──────── Exercise data ────────

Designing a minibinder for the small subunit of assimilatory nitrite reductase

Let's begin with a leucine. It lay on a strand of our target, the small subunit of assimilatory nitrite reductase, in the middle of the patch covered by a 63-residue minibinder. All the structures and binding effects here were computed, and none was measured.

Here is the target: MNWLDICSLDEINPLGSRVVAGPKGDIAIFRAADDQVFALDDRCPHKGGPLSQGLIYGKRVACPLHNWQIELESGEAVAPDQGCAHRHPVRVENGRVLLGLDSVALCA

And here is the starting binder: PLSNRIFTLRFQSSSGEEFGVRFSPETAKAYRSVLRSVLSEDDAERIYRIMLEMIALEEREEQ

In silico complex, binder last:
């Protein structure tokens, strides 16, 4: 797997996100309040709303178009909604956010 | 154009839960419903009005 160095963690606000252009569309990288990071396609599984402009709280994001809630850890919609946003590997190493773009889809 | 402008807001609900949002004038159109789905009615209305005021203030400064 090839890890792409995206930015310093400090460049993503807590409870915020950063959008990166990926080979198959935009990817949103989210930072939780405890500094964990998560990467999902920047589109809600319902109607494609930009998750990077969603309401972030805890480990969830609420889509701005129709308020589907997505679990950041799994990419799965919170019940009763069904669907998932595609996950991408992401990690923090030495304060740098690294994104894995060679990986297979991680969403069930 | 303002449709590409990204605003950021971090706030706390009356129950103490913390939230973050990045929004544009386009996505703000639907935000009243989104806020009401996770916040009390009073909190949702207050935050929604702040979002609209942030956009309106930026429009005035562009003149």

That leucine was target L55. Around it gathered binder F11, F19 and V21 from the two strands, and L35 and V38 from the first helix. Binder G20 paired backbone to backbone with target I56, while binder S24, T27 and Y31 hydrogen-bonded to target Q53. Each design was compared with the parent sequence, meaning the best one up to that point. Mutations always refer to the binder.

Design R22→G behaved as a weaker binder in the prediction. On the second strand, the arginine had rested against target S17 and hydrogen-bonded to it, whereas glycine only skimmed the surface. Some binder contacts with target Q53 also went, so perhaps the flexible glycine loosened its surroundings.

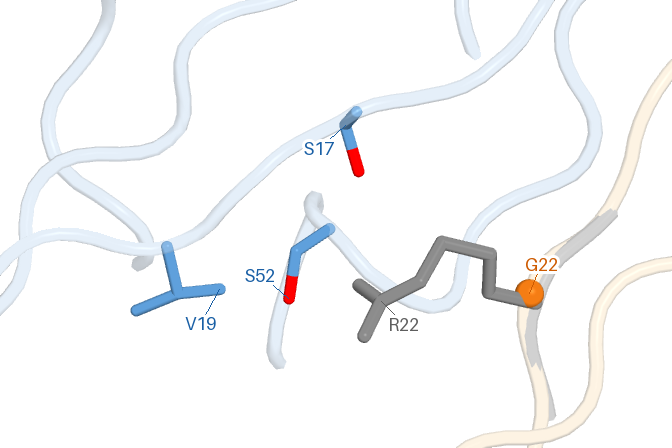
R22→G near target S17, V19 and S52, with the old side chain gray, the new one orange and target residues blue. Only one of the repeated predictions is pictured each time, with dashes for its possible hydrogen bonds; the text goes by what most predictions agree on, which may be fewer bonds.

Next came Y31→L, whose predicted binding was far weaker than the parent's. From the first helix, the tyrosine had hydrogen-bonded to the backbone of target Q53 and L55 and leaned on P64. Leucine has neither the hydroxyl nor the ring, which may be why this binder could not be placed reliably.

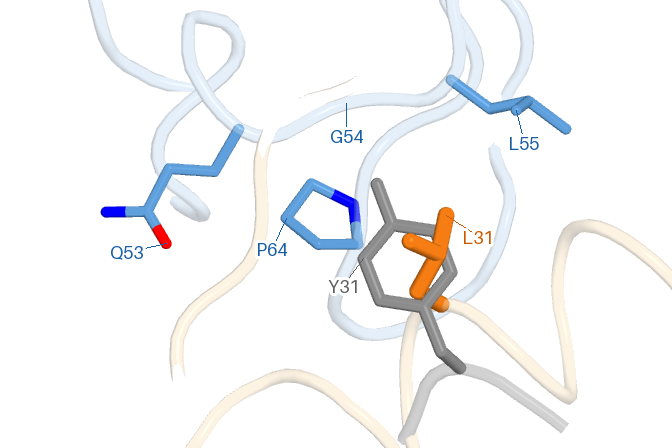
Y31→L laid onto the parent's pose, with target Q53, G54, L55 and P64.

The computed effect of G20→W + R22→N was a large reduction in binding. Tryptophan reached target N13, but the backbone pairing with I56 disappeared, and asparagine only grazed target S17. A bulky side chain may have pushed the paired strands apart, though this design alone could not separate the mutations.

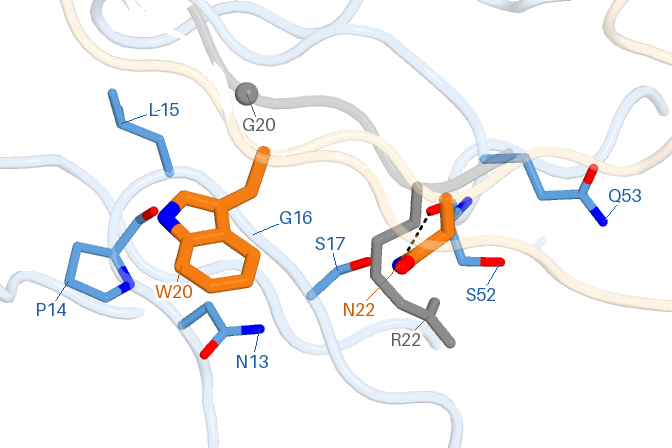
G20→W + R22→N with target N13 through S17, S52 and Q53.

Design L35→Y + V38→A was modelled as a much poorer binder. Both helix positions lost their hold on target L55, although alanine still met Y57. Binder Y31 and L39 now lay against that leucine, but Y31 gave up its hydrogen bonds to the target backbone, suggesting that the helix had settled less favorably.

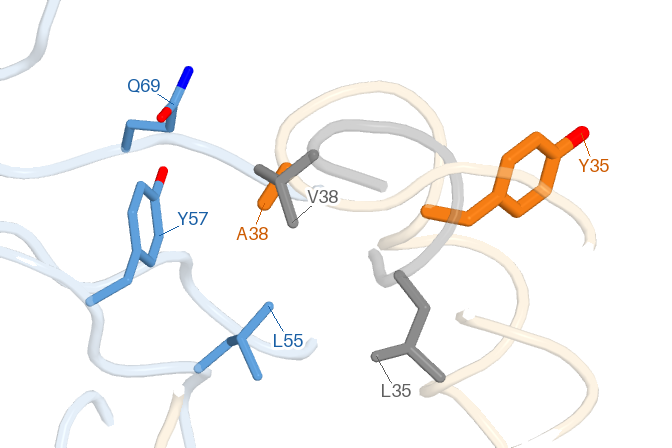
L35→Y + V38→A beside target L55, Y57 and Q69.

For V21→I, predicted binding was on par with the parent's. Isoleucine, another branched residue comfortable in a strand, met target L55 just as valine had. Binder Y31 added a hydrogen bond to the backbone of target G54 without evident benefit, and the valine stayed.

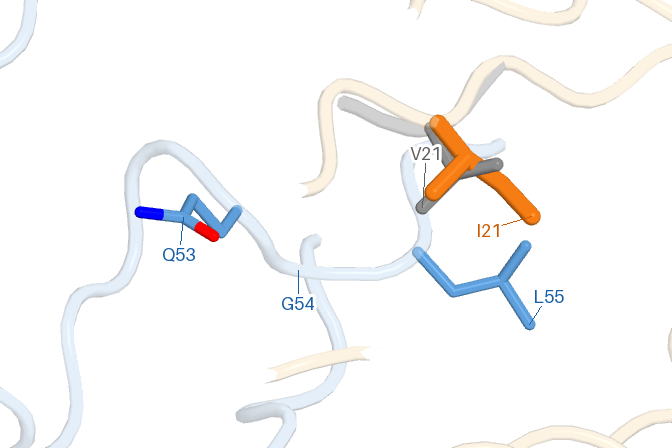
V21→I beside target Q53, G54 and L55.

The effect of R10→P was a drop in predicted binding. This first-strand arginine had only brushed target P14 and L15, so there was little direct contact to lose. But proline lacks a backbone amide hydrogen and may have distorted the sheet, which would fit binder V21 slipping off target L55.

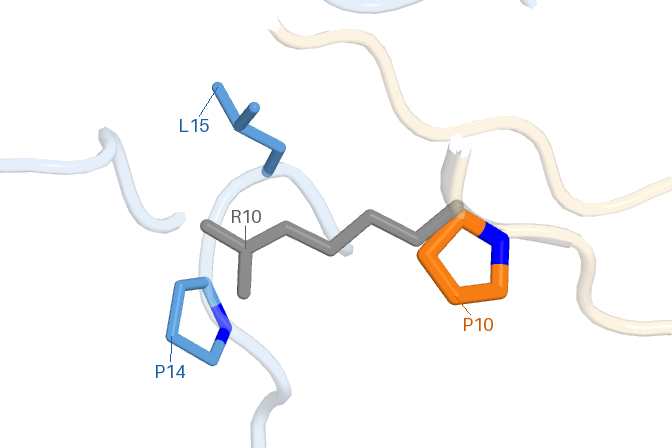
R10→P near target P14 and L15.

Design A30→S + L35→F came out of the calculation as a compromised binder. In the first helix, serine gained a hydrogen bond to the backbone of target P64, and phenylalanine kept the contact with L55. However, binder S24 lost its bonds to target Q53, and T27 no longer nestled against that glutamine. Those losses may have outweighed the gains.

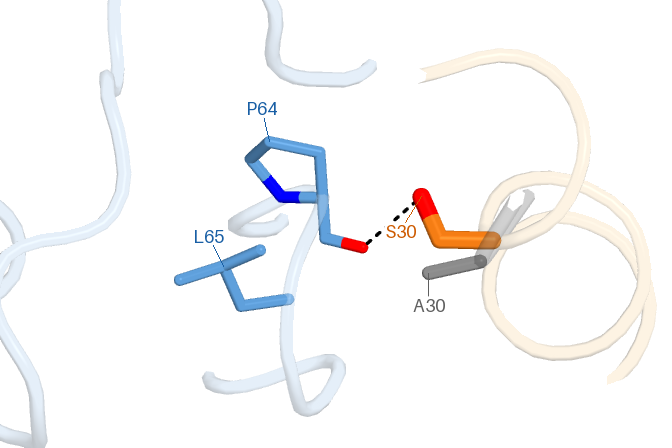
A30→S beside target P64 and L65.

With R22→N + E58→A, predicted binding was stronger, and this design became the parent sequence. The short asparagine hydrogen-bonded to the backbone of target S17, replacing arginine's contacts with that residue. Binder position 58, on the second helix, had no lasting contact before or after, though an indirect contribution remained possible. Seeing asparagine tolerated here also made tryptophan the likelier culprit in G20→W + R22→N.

────────
──────── Exercise data ────────

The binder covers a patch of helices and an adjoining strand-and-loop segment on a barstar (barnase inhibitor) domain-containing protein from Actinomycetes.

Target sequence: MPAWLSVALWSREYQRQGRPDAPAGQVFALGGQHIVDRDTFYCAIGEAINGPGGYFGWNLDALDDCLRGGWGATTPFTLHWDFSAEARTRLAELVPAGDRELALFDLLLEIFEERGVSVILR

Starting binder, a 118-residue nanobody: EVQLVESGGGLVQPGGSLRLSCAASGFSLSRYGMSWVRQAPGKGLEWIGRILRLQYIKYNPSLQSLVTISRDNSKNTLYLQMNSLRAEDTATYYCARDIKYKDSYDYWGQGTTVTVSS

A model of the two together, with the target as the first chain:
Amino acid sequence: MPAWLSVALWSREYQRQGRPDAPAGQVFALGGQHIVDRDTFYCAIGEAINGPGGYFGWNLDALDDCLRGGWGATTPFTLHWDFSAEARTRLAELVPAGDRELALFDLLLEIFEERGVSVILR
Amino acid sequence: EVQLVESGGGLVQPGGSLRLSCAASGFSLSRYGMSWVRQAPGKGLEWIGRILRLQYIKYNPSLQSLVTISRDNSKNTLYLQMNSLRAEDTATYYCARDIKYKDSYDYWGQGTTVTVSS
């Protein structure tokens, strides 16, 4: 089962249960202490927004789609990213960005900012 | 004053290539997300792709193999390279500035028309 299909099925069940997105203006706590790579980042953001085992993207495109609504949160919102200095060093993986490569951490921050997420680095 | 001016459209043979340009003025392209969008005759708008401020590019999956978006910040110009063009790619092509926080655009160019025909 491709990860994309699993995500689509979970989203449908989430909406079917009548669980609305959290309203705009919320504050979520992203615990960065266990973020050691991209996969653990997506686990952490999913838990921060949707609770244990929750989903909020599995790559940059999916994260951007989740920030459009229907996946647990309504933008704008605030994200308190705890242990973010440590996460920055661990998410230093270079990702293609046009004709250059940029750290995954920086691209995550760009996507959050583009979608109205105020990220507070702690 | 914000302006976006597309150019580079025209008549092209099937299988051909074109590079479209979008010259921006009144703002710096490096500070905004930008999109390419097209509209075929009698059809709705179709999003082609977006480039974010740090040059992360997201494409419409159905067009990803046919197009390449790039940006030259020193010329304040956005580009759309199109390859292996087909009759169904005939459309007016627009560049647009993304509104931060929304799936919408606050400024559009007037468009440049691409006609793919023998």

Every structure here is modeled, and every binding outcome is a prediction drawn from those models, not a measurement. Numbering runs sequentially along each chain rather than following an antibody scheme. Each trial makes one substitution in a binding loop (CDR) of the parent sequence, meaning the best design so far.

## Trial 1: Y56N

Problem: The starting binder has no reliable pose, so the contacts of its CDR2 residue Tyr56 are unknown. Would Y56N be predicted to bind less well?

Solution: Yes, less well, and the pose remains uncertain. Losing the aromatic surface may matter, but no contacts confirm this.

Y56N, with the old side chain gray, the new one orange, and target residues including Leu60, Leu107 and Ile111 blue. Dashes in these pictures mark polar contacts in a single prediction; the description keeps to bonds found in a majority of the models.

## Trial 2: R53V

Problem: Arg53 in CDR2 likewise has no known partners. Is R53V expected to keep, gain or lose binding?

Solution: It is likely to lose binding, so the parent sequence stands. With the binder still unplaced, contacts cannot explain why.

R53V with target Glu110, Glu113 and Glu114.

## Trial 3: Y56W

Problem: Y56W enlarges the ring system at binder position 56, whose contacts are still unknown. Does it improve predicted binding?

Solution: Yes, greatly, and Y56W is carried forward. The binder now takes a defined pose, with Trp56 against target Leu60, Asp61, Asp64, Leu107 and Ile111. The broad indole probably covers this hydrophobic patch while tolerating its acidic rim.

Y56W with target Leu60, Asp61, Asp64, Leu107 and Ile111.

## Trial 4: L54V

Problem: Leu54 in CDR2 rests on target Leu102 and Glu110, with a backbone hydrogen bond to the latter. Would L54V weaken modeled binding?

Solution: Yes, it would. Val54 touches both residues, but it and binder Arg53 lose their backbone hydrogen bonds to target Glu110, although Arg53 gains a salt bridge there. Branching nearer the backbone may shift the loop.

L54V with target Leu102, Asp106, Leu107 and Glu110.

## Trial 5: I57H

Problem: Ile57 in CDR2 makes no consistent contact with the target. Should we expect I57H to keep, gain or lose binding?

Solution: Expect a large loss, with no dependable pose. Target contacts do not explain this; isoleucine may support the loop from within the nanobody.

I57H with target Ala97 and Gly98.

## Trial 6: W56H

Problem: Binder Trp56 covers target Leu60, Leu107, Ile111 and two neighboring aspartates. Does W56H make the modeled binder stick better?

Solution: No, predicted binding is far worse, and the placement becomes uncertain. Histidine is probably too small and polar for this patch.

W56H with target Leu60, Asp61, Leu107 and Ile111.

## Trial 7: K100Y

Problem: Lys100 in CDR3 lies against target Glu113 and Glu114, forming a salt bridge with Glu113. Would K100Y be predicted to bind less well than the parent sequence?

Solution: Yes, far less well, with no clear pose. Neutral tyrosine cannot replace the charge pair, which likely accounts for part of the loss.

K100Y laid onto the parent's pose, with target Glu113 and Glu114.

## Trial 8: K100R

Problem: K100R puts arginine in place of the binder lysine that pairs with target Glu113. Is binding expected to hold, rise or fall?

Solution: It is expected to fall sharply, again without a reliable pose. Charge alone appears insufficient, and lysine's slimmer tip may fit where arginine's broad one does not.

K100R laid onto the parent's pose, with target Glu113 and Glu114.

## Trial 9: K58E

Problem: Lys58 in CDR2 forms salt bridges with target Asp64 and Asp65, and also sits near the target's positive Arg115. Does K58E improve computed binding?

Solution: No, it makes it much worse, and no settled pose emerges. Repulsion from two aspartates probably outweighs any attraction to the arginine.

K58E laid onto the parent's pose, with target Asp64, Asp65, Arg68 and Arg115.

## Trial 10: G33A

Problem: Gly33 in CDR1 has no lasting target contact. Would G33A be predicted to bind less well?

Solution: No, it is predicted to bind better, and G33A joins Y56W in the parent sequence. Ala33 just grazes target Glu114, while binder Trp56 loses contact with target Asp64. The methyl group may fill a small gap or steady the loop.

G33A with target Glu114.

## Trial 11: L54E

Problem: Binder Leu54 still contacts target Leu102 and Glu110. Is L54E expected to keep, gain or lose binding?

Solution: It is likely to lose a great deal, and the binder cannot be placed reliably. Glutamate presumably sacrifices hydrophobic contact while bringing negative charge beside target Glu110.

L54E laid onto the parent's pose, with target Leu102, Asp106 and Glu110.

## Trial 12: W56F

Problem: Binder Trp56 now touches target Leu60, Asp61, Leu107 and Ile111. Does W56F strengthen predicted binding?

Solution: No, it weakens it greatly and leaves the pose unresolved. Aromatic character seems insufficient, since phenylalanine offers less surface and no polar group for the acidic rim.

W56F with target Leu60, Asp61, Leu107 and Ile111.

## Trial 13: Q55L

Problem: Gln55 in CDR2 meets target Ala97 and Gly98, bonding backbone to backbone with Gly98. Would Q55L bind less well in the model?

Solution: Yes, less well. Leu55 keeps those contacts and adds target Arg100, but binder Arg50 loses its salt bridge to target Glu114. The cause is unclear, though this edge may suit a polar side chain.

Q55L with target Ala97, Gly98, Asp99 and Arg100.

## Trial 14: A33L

────────

#### [What the task requires]
If a line in the records above has the word "tyrosine", copy it.

#### [Solved problem]
Next came Y31→L, whose predicted binding was far weaker than the parent's. From the first helix, the tyrosine had hydrogen-bonded to the backbone of target Q53 and L55 and leaned on P64. Leucine has neither the hydroxyl nor the ring, which may be why this binder could not be placed reliably.
Solution: Yes, far less well, with no clear pose. Neutral tyrosine cannot replace the charge pair, which likely accounts for part of the loss.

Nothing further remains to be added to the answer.